The line with "The target is", the line with "The predicted pose", and all lines between them in the material below: return these exactly, and no others.

Input data START

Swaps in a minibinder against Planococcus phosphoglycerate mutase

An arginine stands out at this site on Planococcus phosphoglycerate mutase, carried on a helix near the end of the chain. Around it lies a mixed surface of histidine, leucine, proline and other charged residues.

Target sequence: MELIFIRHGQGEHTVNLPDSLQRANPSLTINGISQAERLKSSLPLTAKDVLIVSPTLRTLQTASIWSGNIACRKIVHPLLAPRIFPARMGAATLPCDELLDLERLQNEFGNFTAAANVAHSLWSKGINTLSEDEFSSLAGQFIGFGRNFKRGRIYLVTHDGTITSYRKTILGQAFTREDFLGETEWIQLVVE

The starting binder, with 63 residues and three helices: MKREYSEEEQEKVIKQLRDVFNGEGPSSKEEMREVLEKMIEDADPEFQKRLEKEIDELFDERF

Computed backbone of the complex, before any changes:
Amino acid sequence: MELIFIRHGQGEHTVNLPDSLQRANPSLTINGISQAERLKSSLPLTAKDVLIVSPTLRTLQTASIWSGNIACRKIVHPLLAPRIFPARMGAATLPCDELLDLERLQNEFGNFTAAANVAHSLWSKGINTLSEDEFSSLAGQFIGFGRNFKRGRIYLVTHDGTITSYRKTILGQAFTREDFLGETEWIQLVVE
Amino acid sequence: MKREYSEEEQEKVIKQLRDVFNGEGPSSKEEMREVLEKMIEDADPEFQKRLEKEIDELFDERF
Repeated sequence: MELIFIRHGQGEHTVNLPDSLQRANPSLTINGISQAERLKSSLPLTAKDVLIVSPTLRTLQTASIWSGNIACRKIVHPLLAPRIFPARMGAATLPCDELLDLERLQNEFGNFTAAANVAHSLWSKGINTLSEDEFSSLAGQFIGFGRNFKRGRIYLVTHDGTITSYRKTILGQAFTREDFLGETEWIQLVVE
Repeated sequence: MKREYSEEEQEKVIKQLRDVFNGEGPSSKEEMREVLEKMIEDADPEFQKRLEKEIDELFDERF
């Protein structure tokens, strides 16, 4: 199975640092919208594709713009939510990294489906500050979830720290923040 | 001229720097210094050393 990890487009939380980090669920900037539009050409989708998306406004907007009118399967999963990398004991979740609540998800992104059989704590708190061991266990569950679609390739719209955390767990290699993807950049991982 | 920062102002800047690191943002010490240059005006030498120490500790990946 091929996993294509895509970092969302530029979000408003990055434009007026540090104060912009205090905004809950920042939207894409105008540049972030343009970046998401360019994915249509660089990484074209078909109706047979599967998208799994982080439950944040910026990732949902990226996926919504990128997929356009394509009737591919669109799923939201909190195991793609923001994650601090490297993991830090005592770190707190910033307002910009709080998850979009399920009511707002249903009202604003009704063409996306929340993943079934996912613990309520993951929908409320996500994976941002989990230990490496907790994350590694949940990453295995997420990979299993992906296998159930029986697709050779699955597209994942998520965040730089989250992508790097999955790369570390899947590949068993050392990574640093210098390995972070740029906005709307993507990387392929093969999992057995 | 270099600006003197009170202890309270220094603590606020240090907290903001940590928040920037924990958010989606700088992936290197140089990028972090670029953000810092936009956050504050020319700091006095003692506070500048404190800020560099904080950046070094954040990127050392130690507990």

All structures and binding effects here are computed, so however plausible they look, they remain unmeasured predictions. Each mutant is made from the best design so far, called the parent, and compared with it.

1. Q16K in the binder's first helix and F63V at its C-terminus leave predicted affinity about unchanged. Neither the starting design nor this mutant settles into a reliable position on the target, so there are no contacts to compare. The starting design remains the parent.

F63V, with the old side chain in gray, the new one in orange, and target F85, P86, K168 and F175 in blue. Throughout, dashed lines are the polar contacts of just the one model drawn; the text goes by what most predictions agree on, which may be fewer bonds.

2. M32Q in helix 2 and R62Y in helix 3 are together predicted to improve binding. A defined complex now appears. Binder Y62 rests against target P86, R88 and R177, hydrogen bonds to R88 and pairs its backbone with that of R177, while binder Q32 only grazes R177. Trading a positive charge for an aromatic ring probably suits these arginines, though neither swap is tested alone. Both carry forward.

Input data END
Input data START

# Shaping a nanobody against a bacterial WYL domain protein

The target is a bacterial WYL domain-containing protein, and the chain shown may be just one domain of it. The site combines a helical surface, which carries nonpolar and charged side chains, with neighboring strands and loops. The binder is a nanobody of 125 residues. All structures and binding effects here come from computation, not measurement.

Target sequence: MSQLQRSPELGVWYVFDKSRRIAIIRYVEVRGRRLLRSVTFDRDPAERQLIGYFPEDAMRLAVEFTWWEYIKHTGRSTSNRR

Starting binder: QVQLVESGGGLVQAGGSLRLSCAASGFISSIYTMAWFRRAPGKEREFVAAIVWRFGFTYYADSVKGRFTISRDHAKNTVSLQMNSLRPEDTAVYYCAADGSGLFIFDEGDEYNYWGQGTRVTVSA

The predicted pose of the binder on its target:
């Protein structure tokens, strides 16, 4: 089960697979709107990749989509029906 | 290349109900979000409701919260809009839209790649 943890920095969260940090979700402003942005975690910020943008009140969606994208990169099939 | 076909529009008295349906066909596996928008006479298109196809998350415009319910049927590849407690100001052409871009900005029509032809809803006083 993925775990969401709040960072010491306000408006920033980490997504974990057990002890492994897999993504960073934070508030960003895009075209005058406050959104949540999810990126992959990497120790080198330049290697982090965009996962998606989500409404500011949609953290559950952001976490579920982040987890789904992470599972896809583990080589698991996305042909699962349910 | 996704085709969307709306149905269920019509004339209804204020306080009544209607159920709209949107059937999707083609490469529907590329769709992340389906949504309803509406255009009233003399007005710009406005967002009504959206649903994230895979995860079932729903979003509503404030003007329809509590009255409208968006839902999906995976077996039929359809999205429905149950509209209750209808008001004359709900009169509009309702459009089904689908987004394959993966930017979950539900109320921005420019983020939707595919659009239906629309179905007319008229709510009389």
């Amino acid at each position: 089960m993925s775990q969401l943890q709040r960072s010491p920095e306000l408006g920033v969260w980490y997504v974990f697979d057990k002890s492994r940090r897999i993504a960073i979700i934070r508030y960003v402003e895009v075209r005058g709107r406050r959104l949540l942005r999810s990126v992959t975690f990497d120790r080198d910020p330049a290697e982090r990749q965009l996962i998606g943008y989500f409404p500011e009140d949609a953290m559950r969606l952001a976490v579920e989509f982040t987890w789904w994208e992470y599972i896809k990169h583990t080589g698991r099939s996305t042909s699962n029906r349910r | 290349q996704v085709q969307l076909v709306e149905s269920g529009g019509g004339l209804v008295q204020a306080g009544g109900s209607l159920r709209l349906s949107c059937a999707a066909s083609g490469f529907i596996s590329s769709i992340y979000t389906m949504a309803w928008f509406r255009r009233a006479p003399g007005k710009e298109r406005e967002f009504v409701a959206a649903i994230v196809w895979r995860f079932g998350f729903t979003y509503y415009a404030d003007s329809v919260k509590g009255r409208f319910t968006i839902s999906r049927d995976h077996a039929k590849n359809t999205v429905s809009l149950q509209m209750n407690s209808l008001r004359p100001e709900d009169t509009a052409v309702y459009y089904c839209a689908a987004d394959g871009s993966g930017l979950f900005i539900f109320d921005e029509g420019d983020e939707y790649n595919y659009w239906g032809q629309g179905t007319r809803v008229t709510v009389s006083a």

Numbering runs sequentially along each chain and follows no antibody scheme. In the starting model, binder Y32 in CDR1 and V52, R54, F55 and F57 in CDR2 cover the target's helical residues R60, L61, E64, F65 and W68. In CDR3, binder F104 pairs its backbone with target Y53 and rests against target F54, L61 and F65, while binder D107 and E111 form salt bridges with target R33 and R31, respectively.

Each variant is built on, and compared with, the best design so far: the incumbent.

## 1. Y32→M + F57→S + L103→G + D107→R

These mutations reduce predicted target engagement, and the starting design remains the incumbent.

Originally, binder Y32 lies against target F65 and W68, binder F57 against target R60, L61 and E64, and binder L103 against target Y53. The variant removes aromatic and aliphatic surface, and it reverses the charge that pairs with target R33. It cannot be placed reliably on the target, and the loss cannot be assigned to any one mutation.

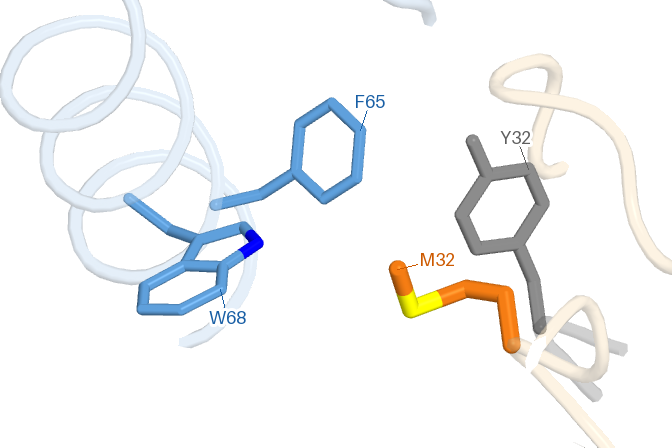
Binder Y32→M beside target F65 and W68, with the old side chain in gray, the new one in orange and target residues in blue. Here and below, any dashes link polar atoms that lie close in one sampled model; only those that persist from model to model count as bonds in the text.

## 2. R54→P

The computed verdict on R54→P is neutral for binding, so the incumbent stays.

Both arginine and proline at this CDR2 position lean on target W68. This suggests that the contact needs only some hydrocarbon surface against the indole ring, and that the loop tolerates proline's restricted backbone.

Input data END
Input data START

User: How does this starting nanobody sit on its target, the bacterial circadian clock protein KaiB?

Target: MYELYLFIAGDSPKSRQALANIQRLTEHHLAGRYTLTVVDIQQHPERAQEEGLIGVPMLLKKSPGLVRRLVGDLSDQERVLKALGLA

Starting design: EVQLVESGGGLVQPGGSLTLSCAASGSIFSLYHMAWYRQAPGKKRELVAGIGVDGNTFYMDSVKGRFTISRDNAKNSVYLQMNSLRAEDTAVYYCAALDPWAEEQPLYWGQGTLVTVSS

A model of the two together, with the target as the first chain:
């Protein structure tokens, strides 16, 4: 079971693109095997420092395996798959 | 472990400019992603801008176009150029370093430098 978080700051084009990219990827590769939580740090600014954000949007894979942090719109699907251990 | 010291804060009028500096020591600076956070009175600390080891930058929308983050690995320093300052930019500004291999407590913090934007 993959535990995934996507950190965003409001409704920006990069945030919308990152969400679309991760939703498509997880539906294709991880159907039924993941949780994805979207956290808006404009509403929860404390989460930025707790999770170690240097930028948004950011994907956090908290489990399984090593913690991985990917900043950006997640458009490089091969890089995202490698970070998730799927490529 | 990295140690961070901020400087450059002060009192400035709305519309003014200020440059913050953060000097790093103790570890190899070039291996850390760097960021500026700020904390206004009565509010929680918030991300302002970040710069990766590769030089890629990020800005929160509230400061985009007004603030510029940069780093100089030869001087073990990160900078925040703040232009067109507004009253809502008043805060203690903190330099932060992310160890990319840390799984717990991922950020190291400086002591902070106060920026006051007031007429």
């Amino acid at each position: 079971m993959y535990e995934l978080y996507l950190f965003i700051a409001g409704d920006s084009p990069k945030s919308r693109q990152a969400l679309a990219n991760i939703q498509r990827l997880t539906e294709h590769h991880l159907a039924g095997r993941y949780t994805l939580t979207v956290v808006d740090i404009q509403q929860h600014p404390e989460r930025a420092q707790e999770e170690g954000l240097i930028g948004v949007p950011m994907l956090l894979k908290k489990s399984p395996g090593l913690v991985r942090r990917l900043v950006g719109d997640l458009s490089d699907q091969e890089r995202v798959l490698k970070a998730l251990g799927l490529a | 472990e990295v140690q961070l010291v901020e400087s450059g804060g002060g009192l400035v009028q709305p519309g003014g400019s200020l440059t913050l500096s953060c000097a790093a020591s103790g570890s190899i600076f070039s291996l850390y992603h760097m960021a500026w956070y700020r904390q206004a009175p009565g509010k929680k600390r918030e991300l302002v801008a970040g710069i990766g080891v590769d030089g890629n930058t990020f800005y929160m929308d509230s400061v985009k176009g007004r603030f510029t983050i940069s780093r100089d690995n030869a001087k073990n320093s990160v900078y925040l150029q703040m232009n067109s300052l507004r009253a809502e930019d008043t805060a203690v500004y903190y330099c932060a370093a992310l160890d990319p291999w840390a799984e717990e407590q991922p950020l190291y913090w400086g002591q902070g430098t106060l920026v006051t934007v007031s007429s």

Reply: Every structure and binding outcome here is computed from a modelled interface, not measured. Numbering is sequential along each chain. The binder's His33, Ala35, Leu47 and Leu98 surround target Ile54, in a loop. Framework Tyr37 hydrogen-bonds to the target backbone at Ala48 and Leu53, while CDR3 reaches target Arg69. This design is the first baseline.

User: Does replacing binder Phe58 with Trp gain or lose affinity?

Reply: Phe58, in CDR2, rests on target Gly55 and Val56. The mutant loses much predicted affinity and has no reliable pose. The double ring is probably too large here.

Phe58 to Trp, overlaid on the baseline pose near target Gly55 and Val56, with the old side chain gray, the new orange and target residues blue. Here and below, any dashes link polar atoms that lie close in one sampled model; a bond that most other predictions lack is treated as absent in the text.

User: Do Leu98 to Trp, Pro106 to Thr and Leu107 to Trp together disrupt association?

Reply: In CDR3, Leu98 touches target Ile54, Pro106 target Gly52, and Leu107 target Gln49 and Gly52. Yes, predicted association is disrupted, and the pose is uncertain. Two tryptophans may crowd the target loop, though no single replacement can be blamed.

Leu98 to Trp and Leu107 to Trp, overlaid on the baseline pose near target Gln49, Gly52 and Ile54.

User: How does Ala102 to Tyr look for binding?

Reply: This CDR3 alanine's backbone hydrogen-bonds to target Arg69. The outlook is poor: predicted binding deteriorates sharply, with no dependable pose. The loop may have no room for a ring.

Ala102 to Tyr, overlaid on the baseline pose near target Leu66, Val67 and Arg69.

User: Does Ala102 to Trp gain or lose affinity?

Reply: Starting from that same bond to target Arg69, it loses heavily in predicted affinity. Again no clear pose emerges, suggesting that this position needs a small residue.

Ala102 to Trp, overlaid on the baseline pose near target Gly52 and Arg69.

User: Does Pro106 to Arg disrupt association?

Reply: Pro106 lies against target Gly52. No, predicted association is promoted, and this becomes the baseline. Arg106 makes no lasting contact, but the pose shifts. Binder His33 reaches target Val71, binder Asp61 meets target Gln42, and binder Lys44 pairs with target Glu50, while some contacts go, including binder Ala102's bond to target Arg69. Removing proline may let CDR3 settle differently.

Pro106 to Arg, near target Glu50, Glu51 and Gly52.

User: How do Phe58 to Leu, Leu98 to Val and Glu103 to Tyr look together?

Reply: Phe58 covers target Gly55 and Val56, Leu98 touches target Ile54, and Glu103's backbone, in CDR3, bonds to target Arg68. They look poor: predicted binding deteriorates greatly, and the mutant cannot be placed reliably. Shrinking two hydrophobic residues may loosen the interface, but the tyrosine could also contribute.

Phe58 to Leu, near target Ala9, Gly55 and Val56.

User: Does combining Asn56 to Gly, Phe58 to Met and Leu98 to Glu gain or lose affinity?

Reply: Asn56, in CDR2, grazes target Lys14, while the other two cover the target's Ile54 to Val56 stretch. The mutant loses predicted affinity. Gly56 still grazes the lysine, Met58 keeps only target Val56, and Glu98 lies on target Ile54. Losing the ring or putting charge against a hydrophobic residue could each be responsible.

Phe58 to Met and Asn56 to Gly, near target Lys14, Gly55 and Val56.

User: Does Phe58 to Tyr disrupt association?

Input data END

◆ **Solution to the exercise**:
The target is a bacterial WYL domain-containing protein, and the chain shown may be just one domain of it. The site combines a helical surface, which carries nonpolar and charged side chains, with neighboring strands and loops. The binder is a nanobody of 125 residues. All structures and binding effects here come from computation, not measurement.

Target sequence: MSQLQRSPELGVWYVFDKSRRIAIIRYVEVRGRRLLRSVTFDRDPAERQLIGYFPEDAMRLAVEFTWWEYIKHTGRSTSNRR

Starting binder: QVQLVESGGGLVQAGGSLRLSCAASGFISSIYTMAWFRRAPGKEREFVAAIVWRFGFTYYADSVKGRFTISRDHAKNTVSLQMNSLRPEDTAVYYCAADGSGLFIFDEGDEYNYWGQGTRVTVSA

The predicted pose of the binder on its target:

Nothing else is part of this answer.